Dataset items:
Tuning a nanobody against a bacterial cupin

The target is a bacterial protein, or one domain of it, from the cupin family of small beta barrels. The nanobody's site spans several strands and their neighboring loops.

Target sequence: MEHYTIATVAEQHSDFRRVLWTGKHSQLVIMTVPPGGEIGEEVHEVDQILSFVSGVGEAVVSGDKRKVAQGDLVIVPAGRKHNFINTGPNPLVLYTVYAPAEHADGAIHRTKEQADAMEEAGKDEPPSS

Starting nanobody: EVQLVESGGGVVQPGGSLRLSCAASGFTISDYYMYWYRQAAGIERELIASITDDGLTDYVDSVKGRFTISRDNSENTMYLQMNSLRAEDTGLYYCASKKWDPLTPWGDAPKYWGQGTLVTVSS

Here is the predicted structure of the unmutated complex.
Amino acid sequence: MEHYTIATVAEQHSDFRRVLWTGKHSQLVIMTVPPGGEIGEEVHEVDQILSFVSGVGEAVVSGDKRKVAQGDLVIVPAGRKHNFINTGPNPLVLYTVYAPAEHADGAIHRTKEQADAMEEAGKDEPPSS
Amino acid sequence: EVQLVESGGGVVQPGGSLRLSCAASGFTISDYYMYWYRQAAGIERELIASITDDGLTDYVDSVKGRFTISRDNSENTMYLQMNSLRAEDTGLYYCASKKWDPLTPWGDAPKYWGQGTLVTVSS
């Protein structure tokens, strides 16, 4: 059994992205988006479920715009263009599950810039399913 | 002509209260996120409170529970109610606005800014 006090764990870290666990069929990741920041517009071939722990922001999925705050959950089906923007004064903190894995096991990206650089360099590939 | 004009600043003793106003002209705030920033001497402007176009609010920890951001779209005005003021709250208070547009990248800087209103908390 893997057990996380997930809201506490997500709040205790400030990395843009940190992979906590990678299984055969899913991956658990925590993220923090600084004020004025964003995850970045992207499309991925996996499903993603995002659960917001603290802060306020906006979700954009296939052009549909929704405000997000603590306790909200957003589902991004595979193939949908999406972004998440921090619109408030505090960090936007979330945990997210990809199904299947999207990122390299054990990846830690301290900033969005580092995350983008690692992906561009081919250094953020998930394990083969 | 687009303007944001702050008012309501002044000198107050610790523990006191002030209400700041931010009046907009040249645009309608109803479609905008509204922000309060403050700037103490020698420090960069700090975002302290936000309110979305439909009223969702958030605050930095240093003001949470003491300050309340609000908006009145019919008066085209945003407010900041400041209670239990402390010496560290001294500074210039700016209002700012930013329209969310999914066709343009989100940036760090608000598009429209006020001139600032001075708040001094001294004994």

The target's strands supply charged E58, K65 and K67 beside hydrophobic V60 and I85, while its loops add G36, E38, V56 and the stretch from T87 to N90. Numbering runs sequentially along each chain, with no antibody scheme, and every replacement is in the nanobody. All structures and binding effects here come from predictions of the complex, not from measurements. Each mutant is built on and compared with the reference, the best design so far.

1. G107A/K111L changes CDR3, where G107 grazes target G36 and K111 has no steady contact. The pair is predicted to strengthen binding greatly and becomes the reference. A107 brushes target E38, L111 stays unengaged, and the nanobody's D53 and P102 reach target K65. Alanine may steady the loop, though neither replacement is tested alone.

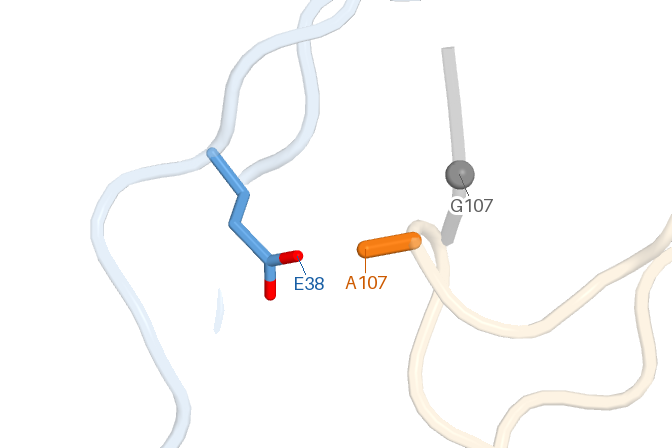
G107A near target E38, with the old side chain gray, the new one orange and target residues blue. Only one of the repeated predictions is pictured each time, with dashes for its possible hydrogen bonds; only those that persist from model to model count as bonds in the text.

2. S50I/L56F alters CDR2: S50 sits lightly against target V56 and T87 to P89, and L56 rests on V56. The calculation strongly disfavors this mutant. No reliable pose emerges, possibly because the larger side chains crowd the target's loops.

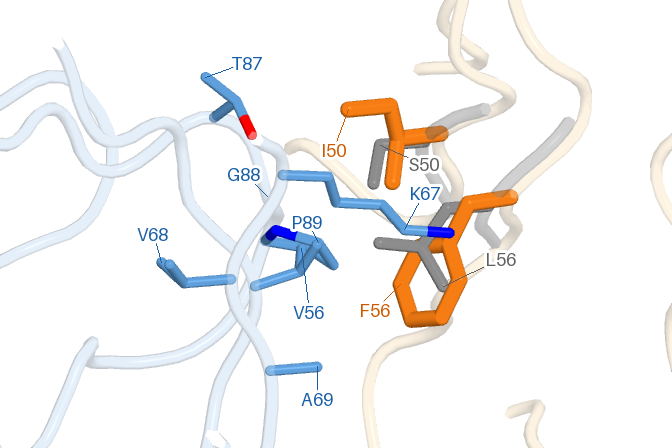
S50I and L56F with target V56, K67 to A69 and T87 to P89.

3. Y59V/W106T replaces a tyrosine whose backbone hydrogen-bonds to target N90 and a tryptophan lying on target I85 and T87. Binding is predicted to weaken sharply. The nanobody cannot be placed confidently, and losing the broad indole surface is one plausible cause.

__REQUIRED WORK__.
Look for the string "MEHYTIATVAEQHSDFRRVLWTGKHSQLVIMTVPPGGEIGEEVHEVDQILSFVSGVGEAVVSGDKRKVAQGDLVIVPAGRKHNFINTGPNPLVLYTVYAPAEHADGAIHRTKEQADAMEEAGKDEPPSS" in the entries above. Copy every line that has it.

__RESULT FOR THIS TASK__.
Target sequence: MEHYTIATVAEQHSDFRRVLWTGKHSQLVIMTVPPGGEIGEEVHEVDQILSFVSGVGEAVVSGDKRKVAQGDLVIVPAGRKHNFINTGPNPLVLYTVYAPAEHADGAIHRTKEQADAMEEAGKDEPPSS
Amino acid sequence: MEHYTIATVAEQHSDFRRVLWTGKHSQLVIMTVPPGGEIGEEVHEVDQILSFVSGVGEAVVSGDKRKVAQGDLVIVPAGRKHNFINTGPNPLVLYTVYAPAEHADGAIHRTKEQADAMEEAGKDEPPSS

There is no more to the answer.